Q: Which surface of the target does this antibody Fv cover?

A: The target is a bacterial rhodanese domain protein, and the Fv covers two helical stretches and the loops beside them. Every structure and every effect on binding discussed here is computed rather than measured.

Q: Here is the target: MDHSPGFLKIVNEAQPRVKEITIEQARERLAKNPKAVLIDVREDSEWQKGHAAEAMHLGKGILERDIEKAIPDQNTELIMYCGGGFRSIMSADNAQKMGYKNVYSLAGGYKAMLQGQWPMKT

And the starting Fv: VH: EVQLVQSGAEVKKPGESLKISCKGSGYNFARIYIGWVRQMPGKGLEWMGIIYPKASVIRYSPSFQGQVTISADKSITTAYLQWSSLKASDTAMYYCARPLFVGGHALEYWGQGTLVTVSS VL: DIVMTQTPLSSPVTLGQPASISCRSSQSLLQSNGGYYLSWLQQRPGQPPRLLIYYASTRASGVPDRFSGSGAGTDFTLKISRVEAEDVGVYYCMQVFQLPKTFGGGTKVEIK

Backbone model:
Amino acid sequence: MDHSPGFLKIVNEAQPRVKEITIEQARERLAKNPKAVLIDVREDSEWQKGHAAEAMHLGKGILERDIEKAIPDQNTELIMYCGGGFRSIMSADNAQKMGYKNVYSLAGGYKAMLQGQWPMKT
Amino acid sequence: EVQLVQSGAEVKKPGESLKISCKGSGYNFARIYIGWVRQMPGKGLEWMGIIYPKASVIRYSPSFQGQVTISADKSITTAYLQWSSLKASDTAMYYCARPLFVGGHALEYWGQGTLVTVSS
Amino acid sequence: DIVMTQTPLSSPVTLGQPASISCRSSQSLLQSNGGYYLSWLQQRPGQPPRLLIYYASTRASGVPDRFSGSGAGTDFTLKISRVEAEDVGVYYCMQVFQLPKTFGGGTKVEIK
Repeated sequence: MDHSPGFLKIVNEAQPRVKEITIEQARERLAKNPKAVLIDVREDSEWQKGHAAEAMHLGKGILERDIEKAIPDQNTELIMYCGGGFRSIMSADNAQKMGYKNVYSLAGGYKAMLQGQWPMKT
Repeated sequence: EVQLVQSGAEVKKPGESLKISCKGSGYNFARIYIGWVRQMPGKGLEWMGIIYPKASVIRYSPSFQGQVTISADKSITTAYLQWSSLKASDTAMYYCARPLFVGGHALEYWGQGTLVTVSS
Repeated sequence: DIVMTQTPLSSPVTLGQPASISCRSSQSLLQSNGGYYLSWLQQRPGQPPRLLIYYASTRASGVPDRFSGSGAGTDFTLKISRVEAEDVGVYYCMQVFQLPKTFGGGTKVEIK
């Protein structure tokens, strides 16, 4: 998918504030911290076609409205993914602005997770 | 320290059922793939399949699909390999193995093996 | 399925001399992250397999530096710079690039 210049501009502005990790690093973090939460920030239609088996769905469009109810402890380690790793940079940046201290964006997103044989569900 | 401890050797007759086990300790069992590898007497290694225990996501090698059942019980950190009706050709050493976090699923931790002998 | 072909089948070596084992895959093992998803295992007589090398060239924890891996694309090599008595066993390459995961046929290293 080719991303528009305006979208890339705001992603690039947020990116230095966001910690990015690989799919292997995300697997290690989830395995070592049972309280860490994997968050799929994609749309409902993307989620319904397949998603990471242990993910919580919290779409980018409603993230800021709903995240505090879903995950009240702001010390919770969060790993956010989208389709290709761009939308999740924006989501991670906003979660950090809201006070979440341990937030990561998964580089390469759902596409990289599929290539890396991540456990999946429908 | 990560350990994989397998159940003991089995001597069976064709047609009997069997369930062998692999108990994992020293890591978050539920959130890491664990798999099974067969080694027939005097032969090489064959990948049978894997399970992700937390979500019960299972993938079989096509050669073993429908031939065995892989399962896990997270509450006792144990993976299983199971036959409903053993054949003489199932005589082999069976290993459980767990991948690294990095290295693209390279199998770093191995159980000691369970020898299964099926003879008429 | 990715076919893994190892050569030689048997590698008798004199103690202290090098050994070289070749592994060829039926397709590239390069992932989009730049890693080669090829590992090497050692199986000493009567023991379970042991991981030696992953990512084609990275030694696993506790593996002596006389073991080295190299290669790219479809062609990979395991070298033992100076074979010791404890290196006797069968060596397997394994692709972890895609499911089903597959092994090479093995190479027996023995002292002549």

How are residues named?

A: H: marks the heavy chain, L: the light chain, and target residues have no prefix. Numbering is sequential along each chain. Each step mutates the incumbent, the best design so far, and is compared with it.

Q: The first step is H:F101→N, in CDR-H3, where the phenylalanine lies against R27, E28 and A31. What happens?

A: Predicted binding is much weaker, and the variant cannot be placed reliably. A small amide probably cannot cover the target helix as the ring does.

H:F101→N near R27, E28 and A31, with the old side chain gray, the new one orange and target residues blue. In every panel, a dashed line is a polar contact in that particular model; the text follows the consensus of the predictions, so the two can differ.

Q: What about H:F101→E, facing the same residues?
______
Task item
From the line holding "A: The target" to the line holding "Q: Here is the", inclusive, restate each line above exactly as written.

Worked solution
A: The target is a bacterial rhodanese domain protein, and the Fv covers two helical stretches and the loops beside them. Every structure and every effect on binding discussed here is computed rather than measured.

Q: Here is the target: MDHSPGFLKIVNEAQPRVKEITIEQARERLAKNPKAVLIDVREDSEWQKGHAAEAMHLGKGILERDIEKAIPDQNTELIMYCGGGFRSIMSADNAQKMGYKNVYSLAGGYKAMLQGQWPMKT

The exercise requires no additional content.